I’ve been working on FOAM off and on in my spare time for the past few months. Recently I’ve been working on solving constraints on a global level- which is no easy task. I decided to work laterally for a bit and get a release out.

FOAM is primarily intended as a resource for developers interested in simulating physics. It has a carefully thought out OOP structure and modular design. A savvy developer should have no problem extending and repurposing FOAM to his own ends. The Foam datatype is in fact not a physics engine but an interface for simulating physics. It offers a simple means to create, control and run a simulation- it purposefully keeps the more nitty gritty, behind-the-scenes operations shielded from the casual developer. A physics engine is simply part of its composition.

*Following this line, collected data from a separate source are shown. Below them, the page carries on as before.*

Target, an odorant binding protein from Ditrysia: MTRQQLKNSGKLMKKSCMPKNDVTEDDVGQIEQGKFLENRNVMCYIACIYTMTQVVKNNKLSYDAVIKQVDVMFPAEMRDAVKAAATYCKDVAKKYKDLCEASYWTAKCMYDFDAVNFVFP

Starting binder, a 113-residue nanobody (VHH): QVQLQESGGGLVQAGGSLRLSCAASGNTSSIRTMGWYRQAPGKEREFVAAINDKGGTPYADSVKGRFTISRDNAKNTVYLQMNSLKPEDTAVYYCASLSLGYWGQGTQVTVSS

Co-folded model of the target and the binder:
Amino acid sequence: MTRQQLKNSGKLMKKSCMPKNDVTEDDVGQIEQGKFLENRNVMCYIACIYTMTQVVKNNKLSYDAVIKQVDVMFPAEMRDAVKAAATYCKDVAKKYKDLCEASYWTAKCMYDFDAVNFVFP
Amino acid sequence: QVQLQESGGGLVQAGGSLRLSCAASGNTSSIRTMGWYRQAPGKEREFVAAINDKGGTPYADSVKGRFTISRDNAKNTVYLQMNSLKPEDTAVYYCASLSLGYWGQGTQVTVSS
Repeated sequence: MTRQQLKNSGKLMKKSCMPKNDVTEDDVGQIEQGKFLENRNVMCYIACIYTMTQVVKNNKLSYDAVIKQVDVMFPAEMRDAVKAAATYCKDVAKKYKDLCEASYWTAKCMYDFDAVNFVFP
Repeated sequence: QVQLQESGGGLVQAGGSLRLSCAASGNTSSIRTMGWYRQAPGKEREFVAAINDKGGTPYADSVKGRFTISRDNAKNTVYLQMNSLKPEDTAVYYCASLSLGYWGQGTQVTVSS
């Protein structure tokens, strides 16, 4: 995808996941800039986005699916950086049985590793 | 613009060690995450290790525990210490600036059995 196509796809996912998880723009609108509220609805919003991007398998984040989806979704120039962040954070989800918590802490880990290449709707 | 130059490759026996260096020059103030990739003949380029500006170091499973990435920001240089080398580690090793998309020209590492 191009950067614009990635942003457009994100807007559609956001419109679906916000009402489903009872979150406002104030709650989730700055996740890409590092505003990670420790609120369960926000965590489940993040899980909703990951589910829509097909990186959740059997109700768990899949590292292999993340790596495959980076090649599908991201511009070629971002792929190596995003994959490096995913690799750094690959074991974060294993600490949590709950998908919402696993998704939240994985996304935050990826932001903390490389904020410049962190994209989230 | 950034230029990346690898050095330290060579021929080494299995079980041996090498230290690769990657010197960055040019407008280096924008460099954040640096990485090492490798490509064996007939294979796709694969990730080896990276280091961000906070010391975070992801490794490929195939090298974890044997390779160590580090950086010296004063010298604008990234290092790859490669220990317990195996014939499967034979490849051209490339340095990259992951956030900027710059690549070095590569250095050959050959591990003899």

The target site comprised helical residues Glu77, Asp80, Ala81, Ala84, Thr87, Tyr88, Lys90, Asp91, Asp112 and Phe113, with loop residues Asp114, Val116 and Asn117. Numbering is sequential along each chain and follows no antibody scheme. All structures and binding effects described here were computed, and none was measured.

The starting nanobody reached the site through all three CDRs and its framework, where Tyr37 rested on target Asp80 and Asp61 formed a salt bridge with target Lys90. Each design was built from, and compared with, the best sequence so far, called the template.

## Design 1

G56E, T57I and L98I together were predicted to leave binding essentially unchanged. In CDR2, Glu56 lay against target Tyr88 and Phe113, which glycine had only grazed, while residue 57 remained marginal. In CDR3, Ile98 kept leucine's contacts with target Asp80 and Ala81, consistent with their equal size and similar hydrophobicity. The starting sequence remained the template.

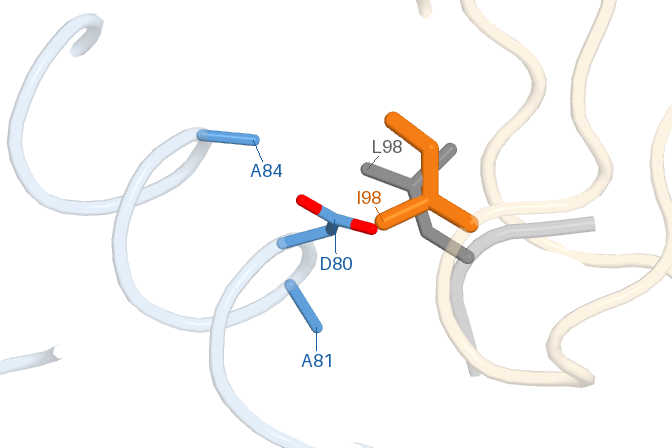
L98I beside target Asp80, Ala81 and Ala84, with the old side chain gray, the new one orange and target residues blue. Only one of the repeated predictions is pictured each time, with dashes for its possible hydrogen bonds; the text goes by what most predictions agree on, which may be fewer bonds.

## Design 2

I think the best way to use FOAM as a resource for creating physics simulations is to look through the source. I did a decent job commenting and use fairly descriptive variable names. When I set out working on simulating rigid body physics, I didn’t find one comprehensive resource- an article would be helpful here, a tutorial there, but then the matching source would be a comment-less single-letter-variable mess. Also- not coming from a mathematical background, the often obtuse-sounding descriptions in articles can be daunting. In practice, seemingly complex equations can translate to very simple algorithms in the world of computers. I hope that FOAM bridges some of these gaps.

Over the next few weeks, I’ll be posting tutorials and examples- Please let me know of anything that interests or confuses you and what you think in general!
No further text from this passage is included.